Top of Source data

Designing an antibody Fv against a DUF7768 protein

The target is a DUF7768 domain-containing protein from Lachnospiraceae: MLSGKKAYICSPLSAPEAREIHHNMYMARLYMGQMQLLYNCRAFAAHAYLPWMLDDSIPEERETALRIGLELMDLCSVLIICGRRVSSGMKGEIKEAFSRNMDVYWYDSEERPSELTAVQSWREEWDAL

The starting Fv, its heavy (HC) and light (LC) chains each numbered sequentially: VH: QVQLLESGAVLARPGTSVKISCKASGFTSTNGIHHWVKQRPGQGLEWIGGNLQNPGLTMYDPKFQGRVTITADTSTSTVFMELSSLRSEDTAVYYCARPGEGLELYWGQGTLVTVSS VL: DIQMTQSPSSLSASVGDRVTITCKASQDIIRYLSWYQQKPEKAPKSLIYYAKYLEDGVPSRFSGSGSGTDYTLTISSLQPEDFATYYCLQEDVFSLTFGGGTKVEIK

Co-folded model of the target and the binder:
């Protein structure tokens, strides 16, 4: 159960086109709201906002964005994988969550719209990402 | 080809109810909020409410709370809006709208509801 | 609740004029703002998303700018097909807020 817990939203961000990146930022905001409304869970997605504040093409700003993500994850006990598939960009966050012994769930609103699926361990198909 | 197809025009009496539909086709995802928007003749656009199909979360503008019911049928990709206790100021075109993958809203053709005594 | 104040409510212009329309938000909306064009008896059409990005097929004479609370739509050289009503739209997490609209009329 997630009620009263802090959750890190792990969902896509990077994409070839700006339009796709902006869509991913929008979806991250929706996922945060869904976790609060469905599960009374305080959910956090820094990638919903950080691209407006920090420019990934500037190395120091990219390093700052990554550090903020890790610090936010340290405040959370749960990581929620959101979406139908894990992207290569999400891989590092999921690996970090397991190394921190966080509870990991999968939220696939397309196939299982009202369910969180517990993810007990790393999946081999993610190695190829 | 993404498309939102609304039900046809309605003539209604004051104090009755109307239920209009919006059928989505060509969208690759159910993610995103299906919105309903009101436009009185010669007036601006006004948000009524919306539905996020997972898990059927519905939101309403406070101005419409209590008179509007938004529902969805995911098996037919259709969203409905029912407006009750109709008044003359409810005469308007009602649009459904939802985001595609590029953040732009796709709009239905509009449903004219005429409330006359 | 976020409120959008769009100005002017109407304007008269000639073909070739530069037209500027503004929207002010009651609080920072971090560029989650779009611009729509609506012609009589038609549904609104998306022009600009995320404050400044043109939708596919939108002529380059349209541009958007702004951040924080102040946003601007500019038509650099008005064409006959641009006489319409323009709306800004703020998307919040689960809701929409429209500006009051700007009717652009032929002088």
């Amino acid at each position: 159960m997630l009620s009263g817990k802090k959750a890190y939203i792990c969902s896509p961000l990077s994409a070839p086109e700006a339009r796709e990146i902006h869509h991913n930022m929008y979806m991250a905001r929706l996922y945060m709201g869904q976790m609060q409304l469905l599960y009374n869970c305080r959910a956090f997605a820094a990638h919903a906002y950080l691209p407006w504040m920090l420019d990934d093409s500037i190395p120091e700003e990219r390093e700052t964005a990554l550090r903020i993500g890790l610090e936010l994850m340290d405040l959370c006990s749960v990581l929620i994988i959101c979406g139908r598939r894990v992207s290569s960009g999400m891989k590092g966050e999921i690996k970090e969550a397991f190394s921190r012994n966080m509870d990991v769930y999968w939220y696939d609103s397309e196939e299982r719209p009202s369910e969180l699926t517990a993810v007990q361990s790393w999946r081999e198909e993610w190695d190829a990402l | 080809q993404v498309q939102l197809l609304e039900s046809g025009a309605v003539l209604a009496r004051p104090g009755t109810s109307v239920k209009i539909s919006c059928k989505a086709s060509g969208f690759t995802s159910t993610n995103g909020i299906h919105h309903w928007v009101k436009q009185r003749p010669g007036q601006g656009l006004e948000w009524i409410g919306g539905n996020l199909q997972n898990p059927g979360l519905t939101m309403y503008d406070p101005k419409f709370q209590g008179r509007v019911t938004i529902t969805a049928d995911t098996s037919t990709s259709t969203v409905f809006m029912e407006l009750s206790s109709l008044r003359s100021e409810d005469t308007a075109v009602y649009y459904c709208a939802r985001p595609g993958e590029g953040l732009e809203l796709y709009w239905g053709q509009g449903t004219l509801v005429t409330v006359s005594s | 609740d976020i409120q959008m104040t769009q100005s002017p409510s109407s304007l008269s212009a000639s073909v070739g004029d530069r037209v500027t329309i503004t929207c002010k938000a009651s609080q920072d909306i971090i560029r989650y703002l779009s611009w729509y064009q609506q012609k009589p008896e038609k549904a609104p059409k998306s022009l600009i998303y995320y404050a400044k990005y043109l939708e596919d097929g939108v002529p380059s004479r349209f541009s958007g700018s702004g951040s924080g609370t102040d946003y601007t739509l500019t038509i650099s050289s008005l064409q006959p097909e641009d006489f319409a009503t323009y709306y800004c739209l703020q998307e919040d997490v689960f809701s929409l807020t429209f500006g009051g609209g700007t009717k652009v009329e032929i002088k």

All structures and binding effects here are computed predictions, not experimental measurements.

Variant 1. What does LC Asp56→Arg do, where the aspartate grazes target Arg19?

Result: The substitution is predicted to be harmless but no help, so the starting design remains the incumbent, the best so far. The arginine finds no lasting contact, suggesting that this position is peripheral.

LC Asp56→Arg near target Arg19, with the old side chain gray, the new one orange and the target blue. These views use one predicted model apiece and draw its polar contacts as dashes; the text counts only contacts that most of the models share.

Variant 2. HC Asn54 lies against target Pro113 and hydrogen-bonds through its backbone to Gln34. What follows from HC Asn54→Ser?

Bottom of Source data

> _Work instructions_
Look through the entries above; copy every line holding the string "target".

> _Response area_
The target is a DUF7768 domain-containing protein from Lachnospiraceae: MLSGKKAYICSPLSAPEAREIHHNMYMARLYMGQMQLLYNCRAFAAHAYLPWMLDDSIPEERETALRIGLELMDLCSVLIICGRRVSSGMKGEIKEAFSRNMDVYWYDSEERPSELTAVQSWREEWDAL
Co-folded model of the target and the binder:
Variant 1. What does LC Asp56→Arg do, where the aspartate grazes target Arg19?
LC Asp56→Arg near target Arg19, with the old side chain gray, the new one orange and the target blue. These views use one predicted model apiece and draw its polar contacts as dashes; the text counts only contacts that most of the models share.
Variant 2. HC Asn54 lies against target Pro113 and hydrogen-bonds through its backbone to Gln34. What follows from HC Asn54→Ser?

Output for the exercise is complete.